Of course. Now that she’d said it, I recognized her, the famous wide cheekbones and slightly Slavic tilt to her eyes, the white-blond hair. Even without stagy makeup and lighting, she looked slightly otherworldly, like she’d been plucked from a tiny Icelandic fishing village, or a Siberian dacha. Her looks made the story of her being discovered by a modeling scout in an out-of-town supermarket all the more incongruous.

“Pleased to meet you,” I said, and took her hand. Her fingers were cold, and her grip was almost painfully strong, made more so by the chunky rings she wore, which cut into my knuckles. Up close she was even more stunning, the austere beauty of her dress so obviously outclassing mine, I felt like we might as well have come from different planets. I resisted the urge to tug at the neckline. “I’m Lo Blacklock.”

“Lo Blacklock!” She gave a gurgling laugh. “I like it. Sounds like a fifties film star, the sort with a wasp waist and tits up to her chin.”

“I wish.” In spite of the growing ache in my head, I grinned. There was something about her amusement that was infectious. “And this must be your husband . . . ?”

“This is Lars, yes.” She looked across at him, ready to bring him into the conversation and introduce him, but he was deep in conversation with Cole and Archer, and she just rolled her eyes and turned back to me.

“Have they got someone else joining them?” I nodded at the spare place at the first table. Chloe shook her head.

“I think that was for Anne—you know, Richard’s wife? She’s not well. Decided to have supper in her cabin, I think.”

“Of course.” I should have thought of that. “Do you know her well?” I asked. Chloe shook her head.

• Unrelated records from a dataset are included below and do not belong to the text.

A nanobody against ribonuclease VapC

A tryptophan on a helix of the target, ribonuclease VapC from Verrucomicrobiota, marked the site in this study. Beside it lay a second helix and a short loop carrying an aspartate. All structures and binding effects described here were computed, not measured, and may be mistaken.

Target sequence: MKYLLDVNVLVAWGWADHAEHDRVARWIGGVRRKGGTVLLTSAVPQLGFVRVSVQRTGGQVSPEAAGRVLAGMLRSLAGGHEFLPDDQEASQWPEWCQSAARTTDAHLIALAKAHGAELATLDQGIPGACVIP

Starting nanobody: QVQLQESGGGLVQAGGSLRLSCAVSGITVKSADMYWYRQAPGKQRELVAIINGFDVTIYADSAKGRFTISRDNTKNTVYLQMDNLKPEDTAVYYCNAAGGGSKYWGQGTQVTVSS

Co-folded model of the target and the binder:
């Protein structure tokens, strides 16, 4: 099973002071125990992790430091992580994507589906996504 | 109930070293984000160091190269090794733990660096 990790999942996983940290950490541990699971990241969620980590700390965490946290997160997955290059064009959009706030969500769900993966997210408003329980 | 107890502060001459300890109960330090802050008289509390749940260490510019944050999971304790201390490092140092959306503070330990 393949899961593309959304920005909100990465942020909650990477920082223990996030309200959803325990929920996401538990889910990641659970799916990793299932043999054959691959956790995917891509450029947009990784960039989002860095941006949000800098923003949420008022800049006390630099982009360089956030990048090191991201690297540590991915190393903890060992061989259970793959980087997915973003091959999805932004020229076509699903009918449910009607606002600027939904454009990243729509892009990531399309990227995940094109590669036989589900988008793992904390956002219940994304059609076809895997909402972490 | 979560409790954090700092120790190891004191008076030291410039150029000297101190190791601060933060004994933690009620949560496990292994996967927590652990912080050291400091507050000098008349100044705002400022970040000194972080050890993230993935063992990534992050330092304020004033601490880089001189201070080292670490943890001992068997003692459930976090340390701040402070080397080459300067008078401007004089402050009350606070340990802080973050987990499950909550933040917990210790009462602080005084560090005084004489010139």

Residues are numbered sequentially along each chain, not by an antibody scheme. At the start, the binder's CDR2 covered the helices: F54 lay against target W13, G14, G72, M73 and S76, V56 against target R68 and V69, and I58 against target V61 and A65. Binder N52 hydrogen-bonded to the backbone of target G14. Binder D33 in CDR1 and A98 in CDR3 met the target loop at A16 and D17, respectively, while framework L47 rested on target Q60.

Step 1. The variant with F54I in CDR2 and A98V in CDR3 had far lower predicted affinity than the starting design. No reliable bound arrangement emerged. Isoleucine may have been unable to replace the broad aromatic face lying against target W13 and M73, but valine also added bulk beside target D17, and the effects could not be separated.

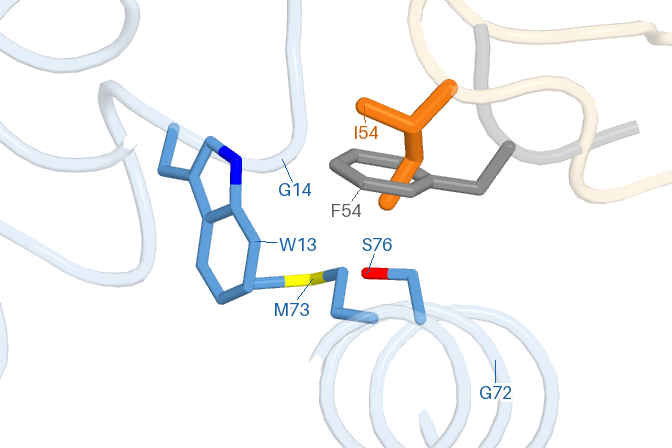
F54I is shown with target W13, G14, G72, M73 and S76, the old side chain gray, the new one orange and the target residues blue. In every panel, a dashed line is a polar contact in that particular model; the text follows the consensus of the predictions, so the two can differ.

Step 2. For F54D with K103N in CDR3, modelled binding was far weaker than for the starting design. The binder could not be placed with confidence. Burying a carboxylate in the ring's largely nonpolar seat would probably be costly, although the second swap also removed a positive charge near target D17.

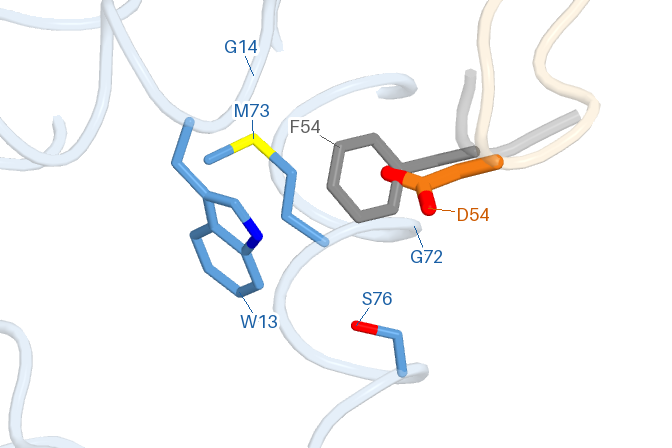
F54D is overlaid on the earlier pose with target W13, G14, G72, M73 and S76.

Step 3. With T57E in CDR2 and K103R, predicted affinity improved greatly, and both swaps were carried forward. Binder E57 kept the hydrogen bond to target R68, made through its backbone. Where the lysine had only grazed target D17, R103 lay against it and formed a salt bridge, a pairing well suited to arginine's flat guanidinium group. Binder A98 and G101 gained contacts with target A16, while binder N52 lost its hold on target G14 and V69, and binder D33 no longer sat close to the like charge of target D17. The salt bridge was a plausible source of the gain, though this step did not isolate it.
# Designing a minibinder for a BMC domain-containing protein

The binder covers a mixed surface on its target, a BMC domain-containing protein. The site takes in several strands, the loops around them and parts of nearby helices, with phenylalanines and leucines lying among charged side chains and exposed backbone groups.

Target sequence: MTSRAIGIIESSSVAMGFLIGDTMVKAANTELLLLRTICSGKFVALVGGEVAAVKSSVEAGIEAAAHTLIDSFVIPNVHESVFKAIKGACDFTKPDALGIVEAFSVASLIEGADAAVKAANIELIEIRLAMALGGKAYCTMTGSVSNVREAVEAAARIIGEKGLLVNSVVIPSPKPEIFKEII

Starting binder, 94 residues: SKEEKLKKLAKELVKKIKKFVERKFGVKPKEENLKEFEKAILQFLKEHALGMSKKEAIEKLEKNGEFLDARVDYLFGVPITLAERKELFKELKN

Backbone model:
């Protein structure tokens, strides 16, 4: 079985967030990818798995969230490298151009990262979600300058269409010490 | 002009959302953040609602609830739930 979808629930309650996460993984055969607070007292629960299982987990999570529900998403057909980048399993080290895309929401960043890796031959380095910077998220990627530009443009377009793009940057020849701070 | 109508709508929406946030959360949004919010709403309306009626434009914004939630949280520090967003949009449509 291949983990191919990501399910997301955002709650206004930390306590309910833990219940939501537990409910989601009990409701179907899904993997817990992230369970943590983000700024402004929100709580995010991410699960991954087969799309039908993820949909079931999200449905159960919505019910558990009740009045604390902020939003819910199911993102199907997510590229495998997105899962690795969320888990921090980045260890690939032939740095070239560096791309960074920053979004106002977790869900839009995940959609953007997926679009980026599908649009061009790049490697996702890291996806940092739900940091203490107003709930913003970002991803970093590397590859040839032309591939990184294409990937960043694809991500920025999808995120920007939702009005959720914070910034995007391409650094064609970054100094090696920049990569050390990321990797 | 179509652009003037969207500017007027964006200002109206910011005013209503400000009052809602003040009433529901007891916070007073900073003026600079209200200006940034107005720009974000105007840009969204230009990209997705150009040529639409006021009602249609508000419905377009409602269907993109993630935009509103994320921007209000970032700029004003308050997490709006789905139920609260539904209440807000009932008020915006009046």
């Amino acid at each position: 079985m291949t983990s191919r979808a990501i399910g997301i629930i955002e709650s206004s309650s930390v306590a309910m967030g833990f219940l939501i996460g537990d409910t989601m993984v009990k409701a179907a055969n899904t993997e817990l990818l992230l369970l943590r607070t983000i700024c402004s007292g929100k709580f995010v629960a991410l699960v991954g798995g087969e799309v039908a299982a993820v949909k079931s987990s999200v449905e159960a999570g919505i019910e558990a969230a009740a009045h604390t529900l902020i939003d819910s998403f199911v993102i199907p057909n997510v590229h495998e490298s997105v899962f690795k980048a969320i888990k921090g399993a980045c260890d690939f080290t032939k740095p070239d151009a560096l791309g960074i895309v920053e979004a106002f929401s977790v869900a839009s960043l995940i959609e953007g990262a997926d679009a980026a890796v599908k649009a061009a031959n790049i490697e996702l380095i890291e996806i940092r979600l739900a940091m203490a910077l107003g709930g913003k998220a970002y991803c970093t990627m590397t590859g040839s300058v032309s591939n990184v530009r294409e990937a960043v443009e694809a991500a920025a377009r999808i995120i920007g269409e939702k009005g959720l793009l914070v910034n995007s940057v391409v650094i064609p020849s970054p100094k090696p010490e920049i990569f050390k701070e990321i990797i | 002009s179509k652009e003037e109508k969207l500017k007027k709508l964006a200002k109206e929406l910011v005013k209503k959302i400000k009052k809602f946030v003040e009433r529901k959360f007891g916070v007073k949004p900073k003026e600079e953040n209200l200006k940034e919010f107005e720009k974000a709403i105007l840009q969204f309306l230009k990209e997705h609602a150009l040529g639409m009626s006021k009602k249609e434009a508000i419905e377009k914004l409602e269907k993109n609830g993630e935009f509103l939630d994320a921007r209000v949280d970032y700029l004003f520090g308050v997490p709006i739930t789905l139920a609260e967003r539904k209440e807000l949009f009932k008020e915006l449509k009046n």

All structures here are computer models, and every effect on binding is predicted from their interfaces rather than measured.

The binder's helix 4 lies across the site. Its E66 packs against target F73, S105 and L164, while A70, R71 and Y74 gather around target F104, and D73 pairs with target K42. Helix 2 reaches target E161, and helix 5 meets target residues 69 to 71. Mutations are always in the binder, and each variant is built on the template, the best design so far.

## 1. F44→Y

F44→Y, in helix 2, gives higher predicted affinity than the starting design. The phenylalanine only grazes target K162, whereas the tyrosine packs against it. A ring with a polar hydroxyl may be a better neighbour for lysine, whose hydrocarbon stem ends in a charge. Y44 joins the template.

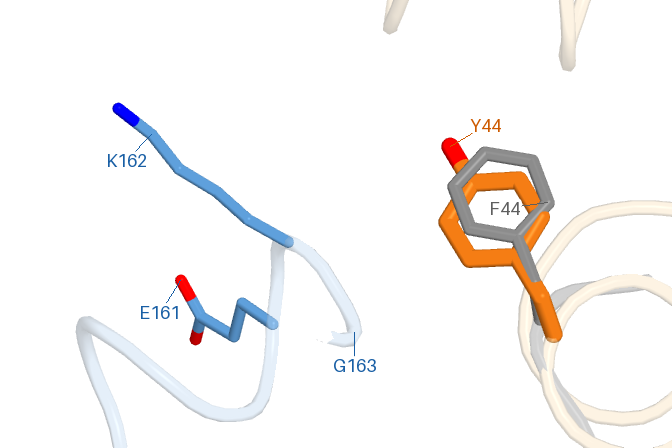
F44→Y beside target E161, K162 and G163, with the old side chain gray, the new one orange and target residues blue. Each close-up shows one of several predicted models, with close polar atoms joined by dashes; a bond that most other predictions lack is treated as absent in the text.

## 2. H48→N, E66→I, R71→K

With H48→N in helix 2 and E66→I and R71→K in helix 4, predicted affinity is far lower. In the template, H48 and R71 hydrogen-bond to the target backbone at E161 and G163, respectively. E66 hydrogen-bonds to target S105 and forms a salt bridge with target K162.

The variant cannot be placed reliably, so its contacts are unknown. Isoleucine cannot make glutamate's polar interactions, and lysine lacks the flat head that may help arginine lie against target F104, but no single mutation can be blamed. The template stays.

“No, I know Richard quite well, via Lars, but Anne doesn’t often leave Norway.” She lowered her voice and spoke confidentially. “She’s supposed to be kind of a recluse, actually, so I was surprised to find she was on board—but I’d imagine that having cancer might make you—”

But whatever she had been about to say was interrupted by the arrival of five dark square plates, scattered across with small rainbow-colored squares and clumps of foam arranged on what looked like grass clippings. I realized I had no idea what I was about to eat.

“Beet-pickled razor clam,” announced the head server, “with a bison grass foam and air-dried samphire shards.”

The waiters retreated and Archer picked up his fork and poked at the most neon-colored of the squares.

“Razor clam?” he said dubiously. His Yorkshire accent was somehow stronger than it sounded on TV. “Never been that keen on raw shellfish, somehow. It gives me the willies.”

“Really?” Chloe said. She gave a curving, catlike smile that indicated something between flirting and disbelief. “I thought bush tucker was your thing—you know, bugs and lizards and stuff.”

“If you got paid to eat droppings for your day job, maybe you’d fancy a nice steak on your day off, too,” he said, and grinned. He turned to me and stuck out his hand. “Archer Fenland. Not sure if we’ve been introduced.”